> [TASK REQUIREMENTS]: Up to and including the line containing "What stands out", set down each line of the entries below exactly, starting from the first, and leave out the rest.

Start of RECORDED INFORMATION

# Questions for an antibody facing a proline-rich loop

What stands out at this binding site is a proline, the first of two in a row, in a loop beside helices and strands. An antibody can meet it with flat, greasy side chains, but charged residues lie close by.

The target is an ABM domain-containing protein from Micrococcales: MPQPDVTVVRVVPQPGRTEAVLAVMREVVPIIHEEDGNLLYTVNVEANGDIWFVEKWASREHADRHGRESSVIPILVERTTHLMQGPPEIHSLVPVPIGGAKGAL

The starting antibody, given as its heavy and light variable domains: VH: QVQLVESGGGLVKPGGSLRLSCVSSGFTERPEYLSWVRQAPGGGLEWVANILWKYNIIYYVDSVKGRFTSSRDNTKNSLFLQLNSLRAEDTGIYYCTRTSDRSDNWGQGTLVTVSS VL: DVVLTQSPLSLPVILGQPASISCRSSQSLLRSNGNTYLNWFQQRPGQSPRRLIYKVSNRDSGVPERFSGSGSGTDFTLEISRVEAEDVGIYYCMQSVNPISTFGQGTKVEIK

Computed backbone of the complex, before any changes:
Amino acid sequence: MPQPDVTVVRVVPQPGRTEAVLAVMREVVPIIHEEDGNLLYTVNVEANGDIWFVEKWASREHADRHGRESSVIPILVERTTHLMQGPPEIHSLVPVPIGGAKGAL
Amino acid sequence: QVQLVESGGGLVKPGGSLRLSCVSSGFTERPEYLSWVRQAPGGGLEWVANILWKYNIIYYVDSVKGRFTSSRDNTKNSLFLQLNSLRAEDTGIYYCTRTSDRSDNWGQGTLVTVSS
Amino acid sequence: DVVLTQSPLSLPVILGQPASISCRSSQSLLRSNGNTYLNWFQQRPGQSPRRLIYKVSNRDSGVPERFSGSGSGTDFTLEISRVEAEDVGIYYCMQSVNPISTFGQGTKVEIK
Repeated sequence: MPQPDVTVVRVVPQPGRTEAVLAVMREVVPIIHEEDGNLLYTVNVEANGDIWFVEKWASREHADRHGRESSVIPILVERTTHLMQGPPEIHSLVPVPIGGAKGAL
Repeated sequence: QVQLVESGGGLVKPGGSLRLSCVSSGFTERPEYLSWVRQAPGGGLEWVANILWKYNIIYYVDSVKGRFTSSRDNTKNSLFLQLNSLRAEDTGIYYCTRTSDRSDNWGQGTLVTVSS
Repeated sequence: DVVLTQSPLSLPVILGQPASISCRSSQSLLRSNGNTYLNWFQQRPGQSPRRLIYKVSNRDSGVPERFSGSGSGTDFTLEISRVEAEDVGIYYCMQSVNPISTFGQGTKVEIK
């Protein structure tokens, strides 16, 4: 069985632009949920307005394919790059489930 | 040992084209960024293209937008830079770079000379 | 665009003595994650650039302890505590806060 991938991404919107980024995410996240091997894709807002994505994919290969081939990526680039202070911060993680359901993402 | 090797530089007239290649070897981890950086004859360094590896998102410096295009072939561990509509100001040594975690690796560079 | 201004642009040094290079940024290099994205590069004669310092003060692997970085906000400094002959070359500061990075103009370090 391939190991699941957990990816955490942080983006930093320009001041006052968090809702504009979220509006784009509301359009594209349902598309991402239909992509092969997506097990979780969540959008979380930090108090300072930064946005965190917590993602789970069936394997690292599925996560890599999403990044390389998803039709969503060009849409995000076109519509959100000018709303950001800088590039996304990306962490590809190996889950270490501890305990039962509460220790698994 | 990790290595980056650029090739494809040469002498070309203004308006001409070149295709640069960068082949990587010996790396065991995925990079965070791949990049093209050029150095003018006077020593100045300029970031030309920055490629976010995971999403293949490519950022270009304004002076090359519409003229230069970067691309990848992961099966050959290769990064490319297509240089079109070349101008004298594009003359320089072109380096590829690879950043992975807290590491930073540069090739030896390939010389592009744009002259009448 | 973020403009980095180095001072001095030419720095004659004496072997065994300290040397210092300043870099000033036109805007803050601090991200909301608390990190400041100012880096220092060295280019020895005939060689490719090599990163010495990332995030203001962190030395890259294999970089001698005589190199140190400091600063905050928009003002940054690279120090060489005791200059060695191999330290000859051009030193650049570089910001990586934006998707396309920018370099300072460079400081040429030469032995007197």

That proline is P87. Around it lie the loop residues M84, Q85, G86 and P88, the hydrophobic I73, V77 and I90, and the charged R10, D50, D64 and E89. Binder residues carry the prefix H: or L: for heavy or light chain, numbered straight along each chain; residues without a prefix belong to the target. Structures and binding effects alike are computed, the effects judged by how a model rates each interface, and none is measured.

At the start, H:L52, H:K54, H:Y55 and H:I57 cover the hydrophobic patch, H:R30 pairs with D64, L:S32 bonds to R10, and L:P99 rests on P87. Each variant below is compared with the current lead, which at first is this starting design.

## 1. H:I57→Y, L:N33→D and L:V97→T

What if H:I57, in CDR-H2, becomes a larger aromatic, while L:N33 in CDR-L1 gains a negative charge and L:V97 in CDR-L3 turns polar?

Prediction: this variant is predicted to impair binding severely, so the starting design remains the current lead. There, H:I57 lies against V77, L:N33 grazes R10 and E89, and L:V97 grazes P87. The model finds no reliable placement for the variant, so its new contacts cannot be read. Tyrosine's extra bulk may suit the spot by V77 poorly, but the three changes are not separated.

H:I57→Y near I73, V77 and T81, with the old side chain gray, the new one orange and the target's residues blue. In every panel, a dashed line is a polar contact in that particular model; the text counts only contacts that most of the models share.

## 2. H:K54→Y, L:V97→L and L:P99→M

End of RECORDED INFORMATION

> [RESPONSE AREA]:
# Questions for an antibody facing a proline-rich loop

What stands out at this binding site is a proline, the first of two in a row, in a loop beside helices and strands. An antibody can meet it with flat, greasy side chains, but charged residues lie close by.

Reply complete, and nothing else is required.